Позванивает в шкафу праздничная посуда, скрипят половицы, доносятся с кухни мамины предупреждения, что сейчас, дескать, заявится снизу Клавдия Ивановна, больной человек, и будет очень приятно…
— Пусть идет в баню… или в больницу!.. — пыхтит Антон, пытаясь провести подсечку.
— Цыц! — обрываю я. — Ты что это повторяешь мои нехорошие слова? Я их сказал шутя.
— И я шутя…
А вообще-то, можем мы, в конце концов, позволить себе в воскресенье отдых! У каждого свои представления о нем…
После третьей схватки, тяжело дыша, мы откидываемся на подушки и отдаем должное силе и мастерству друг друга.
— Ну, у тебя и ручищи, — отдуваюсь я. — Чуть шею не свернул…
— А ты мне тоже, вот, — разыскивает Антон что-то на коленке. — Вот покраснело…
Звонок молчит, Клавдии Ивановны не слышно — все в порядке. Значит, бросит в почтовый ящик записку…
…Антон уже что-то рассказывает:
— Мы с Вадиком, а они против нас. Мы, — ура! — и саблей, и саблей, а они подушками… А все равно нас Татьяна Леонидовна не наказала…
Через некоторое время мы играем в индейцев, и я, чтобы побыстрее закончить дело, подстерегаю его со спины. Тут уж делать, как говорится, нечего — он и томагавк не успел приготовить, когда раздался выстрел бледнолицего, то есть мой. Но что же это за игра — только начали, и на тебе… Антон ищет выход:
— Папа, давай так: по-твоему, я убит, а по-моему, — ранен, и война продолжается.

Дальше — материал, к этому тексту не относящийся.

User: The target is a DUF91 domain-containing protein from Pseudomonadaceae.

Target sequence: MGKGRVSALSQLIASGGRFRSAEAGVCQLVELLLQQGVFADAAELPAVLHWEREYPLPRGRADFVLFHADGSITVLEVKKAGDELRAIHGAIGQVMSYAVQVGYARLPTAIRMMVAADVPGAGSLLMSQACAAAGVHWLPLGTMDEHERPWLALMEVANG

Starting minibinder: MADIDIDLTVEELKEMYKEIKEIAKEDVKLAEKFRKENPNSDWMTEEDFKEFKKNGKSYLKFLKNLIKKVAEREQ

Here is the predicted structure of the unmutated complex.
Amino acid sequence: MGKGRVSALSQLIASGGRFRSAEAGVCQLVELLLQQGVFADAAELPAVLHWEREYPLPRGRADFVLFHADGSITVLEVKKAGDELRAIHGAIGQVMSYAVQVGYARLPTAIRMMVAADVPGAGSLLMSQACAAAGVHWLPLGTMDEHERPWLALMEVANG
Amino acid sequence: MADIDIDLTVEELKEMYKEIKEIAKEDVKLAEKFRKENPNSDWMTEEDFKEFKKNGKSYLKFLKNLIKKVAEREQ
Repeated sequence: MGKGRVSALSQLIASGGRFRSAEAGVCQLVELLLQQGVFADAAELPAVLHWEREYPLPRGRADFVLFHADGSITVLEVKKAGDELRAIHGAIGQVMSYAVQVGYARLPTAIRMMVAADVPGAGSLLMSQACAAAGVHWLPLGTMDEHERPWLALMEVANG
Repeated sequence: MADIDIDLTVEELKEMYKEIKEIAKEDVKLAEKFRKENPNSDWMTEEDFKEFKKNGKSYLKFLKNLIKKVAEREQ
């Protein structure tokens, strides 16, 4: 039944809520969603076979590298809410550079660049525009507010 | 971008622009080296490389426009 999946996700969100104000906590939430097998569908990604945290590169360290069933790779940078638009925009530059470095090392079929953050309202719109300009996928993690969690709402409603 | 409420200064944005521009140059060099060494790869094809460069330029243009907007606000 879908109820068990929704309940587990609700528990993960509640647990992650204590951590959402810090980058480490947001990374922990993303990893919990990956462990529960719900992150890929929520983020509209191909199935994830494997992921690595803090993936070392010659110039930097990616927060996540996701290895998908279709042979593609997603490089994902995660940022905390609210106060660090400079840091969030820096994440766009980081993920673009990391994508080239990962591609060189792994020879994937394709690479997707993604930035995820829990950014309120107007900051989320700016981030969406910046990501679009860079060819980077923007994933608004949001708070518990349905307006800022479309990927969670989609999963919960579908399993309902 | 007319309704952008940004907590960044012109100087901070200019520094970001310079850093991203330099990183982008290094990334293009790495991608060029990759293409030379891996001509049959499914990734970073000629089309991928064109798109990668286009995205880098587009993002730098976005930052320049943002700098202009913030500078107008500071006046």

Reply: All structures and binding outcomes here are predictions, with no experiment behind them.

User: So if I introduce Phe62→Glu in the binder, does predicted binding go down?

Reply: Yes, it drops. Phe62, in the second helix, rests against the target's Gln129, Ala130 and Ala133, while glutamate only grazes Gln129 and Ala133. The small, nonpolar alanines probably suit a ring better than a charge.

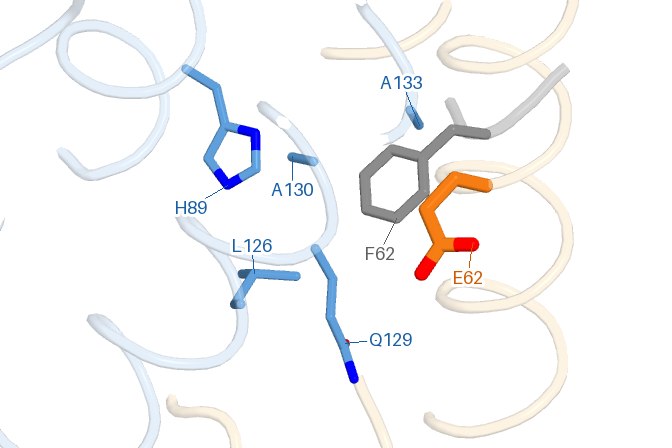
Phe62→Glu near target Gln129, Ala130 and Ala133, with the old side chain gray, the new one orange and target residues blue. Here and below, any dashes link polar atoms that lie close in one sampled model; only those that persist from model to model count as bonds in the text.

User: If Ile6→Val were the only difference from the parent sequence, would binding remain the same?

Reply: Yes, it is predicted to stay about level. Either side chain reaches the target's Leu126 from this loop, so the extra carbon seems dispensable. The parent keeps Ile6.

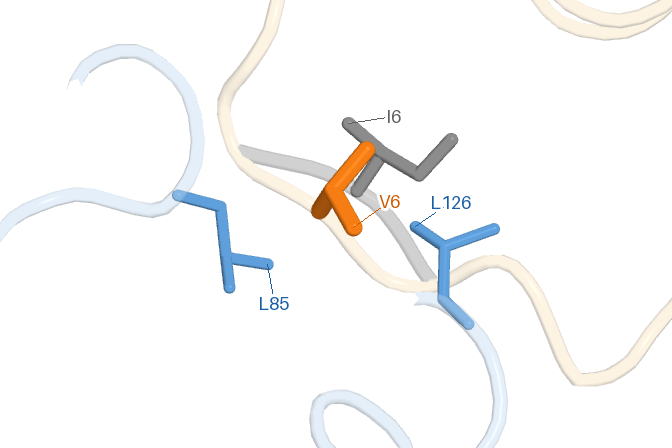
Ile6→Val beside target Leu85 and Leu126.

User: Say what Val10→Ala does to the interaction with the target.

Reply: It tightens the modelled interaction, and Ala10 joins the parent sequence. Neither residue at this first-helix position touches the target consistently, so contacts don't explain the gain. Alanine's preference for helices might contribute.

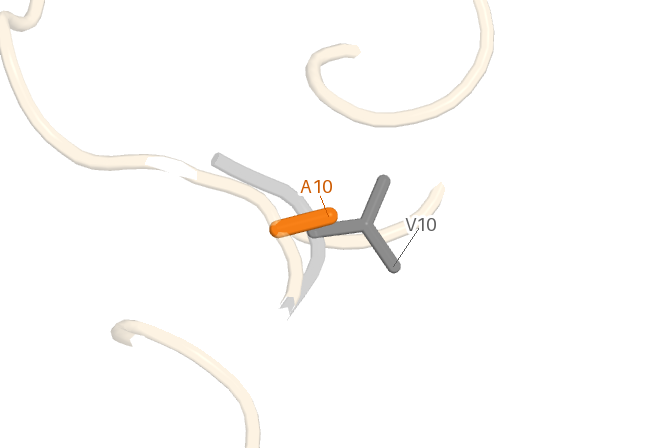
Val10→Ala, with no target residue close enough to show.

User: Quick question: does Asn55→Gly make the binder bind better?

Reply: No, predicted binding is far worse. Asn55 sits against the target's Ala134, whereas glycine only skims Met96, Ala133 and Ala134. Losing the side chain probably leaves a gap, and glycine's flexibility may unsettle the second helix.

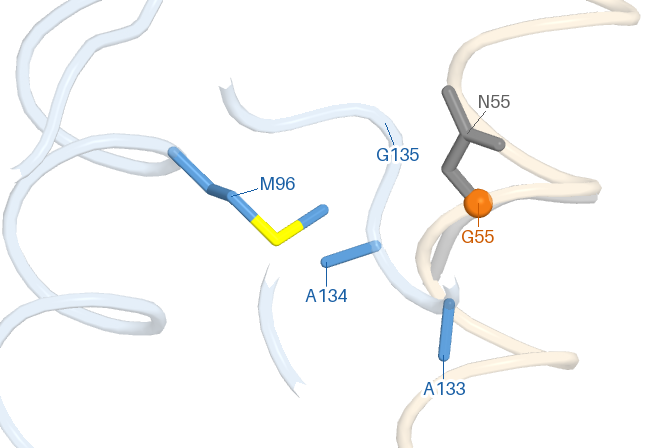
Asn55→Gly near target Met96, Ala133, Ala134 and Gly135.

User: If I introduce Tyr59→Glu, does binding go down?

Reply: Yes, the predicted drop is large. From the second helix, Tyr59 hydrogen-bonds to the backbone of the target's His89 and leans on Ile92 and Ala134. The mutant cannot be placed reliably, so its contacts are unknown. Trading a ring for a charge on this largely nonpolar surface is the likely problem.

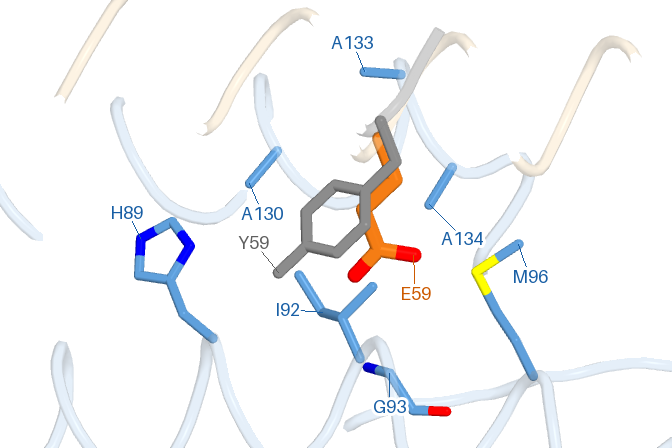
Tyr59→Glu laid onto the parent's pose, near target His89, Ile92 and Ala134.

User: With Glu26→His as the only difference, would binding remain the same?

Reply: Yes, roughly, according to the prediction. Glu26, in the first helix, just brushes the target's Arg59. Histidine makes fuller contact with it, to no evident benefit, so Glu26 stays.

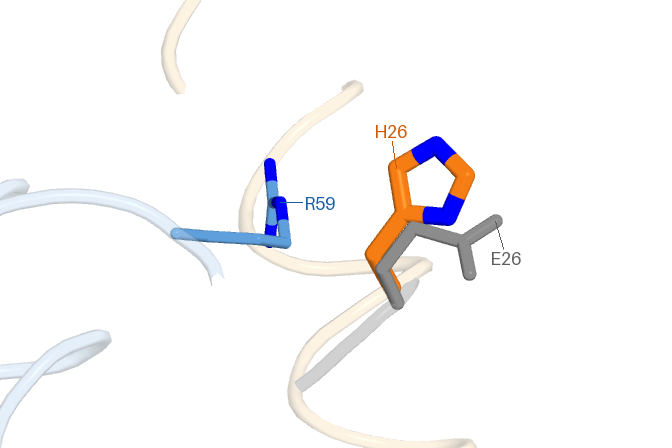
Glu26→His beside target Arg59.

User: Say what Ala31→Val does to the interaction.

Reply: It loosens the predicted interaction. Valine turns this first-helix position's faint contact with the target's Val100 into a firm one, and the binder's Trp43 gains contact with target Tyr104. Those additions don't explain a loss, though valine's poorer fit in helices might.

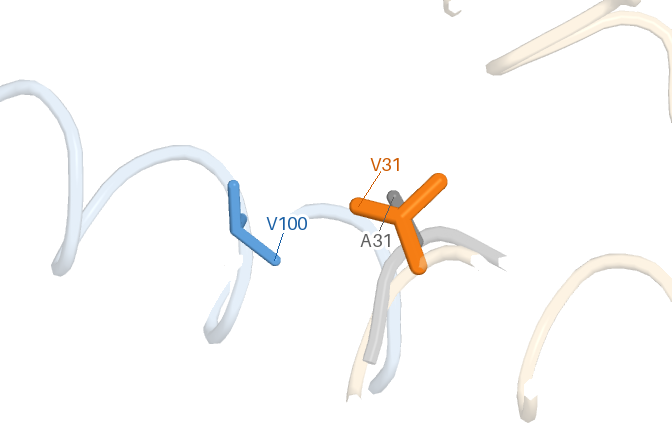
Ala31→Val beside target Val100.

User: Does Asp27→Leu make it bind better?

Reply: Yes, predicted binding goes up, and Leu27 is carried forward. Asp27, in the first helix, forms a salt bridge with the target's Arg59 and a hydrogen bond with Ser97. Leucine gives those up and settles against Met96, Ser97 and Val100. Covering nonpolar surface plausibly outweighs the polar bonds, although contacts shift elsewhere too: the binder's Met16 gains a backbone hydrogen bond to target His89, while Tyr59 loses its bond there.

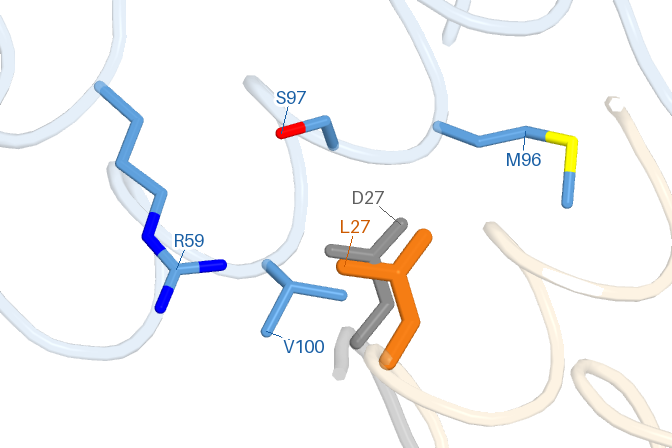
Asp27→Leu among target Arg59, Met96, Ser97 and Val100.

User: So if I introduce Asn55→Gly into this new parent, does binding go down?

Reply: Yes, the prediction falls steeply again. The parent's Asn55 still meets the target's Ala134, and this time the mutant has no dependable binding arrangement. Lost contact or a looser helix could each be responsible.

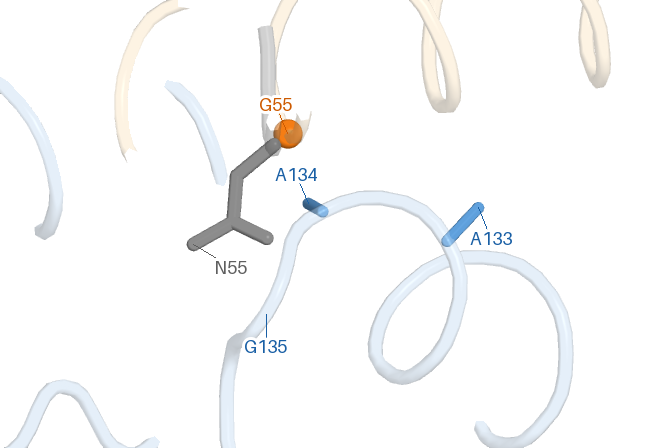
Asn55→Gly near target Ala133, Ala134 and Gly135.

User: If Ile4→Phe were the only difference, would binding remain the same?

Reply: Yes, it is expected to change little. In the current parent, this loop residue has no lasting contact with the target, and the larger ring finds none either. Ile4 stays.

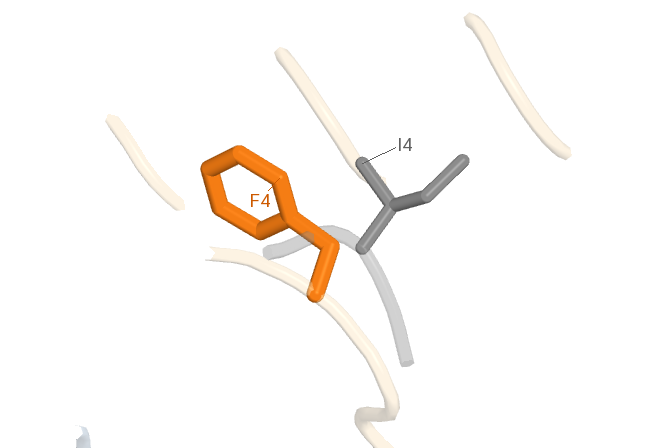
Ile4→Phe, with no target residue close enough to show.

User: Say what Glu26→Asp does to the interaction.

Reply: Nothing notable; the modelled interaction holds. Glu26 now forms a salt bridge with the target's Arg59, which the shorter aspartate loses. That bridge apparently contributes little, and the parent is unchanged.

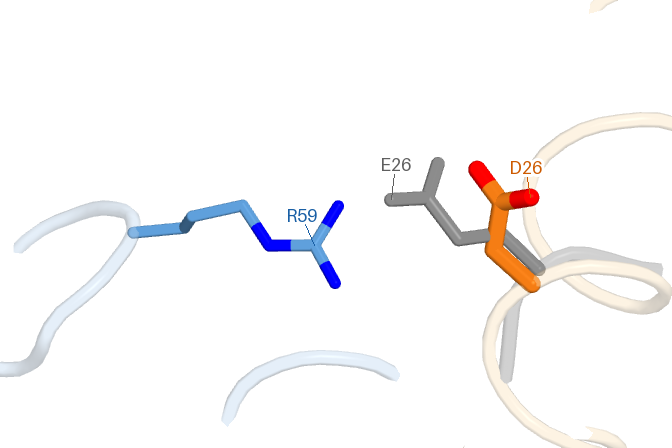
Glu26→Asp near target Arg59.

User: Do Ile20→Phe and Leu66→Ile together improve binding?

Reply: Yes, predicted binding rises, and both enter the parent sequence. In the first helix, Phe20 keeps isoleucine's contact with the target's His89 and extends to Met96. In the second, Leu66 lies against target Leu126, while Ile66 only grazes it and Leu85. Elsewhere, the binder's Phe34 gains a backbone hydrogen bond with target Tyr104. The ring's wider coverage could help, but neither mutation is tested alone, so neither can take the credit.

— Ладно, давай. Но раненые много не воюют — им надо в лазарет, раны порохом присыпать. А где, кстати, ты взял этот томагавк?
— Андрей дал.
Вопрос вызывает неожиданную реакцию. Антон передает мне томагавк — посмотреть получше — и рассказывает:
— Знаешь, мы мелких — раз! — к столбу пыток. Они— пленные, или принимаем в племя, если яблок принесли. И бросаем томагавк около головы…
— То есть как бросаете?
— Испытание…
— Та-ак…
— А потом пытки.
— Пытки?
— Мелких. Они пленные. Их в тюрьму — в кольцо в четыре локтя, — и сверху накрывают и прыгают. Мы прыгаем…
Ах, вон оно что. Я видел, как прыгали ребята постарше на бетонном кольце, забытом строителями на нашем дворе. Поверх кольца лежала дребезжащая дверца от «Москвича» из металлолома соседней школы. А в «тюрьме», выходит, сидели мелкие — Антон и его дружки…
— Виталик — Кауна, вождь, у него восемь перьев.
— Что ты говоришь!
— Да, восемь перьев к томагавку, за доблесть. А Андрей делает себе новый томагавк. Он, сказал, привяжет к нему волосы от маминого парика. Как скальп…
У нашей мамы, слава богу, нет парика.
— А когда пытки — бьет барабан. А потом мелких — в подвал.
— Там же страшно.
— Там дохлые кошки.
— А… мелкие не боятся?
— А чего им бояться, кто их тронет…
Для таких, как он, молчание — терпение.
— Папа, ты работаешь?
— Угу.
— А можешь и работать и слушать?
— Можно попробовать…
— Я тебе расскажу про белую перчатку. Говорят однажды мальчику: не открывай дверь, на улице белая перчатка. Он сидит. Радио потерпело, потерпело и опять говорит: не открывайте дверь, на улице белая перчатка…
— Как потерпело?
— Ну, помолчало.
— Понятно.
— Ну вот. А мальчик открыл дверь, и белая перчатка его задушила…
— Вот как…
— Ага…
Однажды он сказал, что в его комнате было еще одно окно, и он все видел по другую сторону дома.
— Там же у нас соседи, — попробовал я не поверить.